Starting with the first line of the records, write out each line exactly until you have included the line containing "The starting nanobody, numbered".

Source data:
******

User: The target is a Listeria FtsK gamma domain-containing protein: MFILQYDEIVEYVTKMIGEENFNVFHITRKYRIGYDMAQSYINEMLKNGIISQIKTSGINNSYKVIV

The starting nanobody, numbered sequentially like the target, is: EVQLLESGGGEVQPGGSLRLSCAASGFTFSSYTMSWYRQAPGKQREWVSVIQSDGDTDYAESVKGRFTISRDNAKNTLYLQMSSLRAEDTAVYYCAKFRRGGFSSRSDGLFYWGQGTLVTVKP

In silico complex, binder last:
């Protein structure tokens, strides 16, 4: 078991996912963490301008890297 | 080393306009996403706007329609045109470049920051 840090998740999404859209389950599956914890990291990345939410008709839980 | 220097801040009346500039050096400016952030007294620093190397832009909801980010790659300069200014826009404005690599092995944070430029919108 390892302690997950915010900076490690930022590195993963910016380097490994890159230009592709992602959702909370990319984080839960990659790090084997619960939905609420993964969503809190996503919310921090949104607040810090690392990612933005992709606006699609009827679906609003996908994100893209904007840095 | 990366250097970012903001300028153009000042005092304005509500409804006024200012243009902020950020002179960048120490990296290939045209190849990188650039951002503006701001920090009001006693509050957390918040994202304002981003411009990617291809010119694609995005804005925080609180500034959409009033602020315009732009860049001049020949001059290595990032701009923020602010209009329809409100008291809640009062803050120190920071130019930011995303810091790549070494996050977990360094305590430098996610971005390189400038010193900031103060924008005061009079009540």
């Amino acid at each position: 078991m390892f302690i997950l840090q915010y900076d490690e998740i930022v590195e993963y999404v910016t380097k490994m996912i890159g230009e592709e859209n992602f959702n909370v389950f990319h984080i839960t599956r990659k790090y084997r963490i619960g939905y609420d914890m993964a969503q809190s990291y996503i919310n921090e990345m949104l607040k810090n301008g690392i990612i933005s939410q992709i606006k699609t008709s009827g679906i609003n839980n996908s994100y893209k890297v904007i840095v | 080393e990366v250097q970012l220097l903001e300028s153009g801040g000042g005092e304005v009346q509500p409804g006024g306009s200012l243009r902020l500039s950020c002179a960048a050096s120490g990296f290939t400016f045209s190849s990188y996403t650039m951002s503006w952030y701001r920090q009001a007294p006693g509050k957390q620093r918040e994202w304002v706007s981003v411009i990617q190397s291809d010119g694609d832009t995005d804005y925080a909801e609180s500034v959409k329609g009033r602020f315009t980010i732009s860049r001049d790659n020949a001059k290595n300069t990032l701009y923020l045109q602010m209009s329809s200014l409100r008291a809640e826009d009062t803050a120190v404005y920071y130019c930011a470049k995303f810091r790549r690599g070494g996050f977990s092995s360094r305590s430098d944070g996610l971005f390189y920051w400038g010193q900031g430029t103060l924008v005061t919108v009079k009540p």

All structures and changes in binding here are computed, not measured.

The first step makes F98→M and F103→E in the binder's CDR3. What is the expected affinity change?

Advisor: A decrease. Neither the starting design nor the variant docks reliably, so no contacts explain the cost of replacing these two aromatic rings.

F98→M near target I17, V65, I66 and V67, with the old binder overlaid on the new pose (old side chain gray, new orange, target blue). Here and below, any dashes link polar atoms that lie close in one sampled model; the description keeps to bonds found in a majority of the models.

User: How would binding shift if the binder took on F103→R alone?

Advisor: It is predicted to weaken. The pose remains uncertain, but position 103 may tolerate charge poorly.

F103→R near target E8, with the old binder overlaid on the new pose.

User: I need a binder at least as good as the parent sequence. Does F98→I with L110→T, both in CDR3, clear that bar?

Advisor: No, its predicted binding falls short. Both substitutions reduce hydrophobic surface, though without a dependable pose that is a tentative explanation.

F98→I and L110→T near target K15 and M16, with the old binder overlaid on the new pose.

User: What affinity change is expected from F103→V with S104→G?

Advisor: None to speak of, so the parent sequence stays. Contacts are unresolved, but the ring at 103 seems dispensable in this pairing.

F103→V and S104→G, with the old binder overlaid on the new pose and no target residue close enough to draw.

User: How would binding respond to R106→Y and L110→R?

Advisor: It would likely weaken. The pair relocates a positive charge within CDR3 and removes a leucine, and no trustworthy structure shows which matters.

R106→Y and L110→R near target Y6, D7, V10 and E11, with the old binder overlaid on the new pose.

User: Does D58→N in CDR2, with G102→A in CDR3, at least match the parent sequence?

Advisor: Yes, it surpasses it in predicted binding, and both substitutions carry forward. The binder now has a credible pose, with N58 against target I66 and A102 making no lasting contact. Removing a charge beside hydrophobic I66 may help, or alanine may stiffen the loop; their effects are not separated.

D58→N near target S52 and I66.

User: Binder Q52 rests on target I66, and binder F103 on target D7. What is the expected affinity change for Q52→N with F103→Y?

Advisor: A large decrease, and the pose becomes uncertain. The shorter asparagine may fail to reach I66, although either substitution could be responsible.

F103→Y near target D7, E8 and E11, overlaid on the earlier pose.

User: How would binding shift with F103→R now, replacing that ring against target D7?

******

## RESULT FOR THIS TASK:
User: The target is a Listeria FtsK gamma domain-containing protein: MFILQYDEIVEYVTKMIGEENFNVFHITRKYRIGYDMAQSYINEMLKNGIISQIKTSGINNSYKVIV

The starting nanobody, numbered sequentially like the target, is: EVQLLESGGGEVQPGGSLRLSCAASGFTFSSYTMSWYRQAPGKQREWVSVIQSDGDTDYAESVKGRFTISRDNAKNTLYLQMSSLRAEDTAVYYCAKFRRGGFSSRSDGLFYWGQGTLVTVKP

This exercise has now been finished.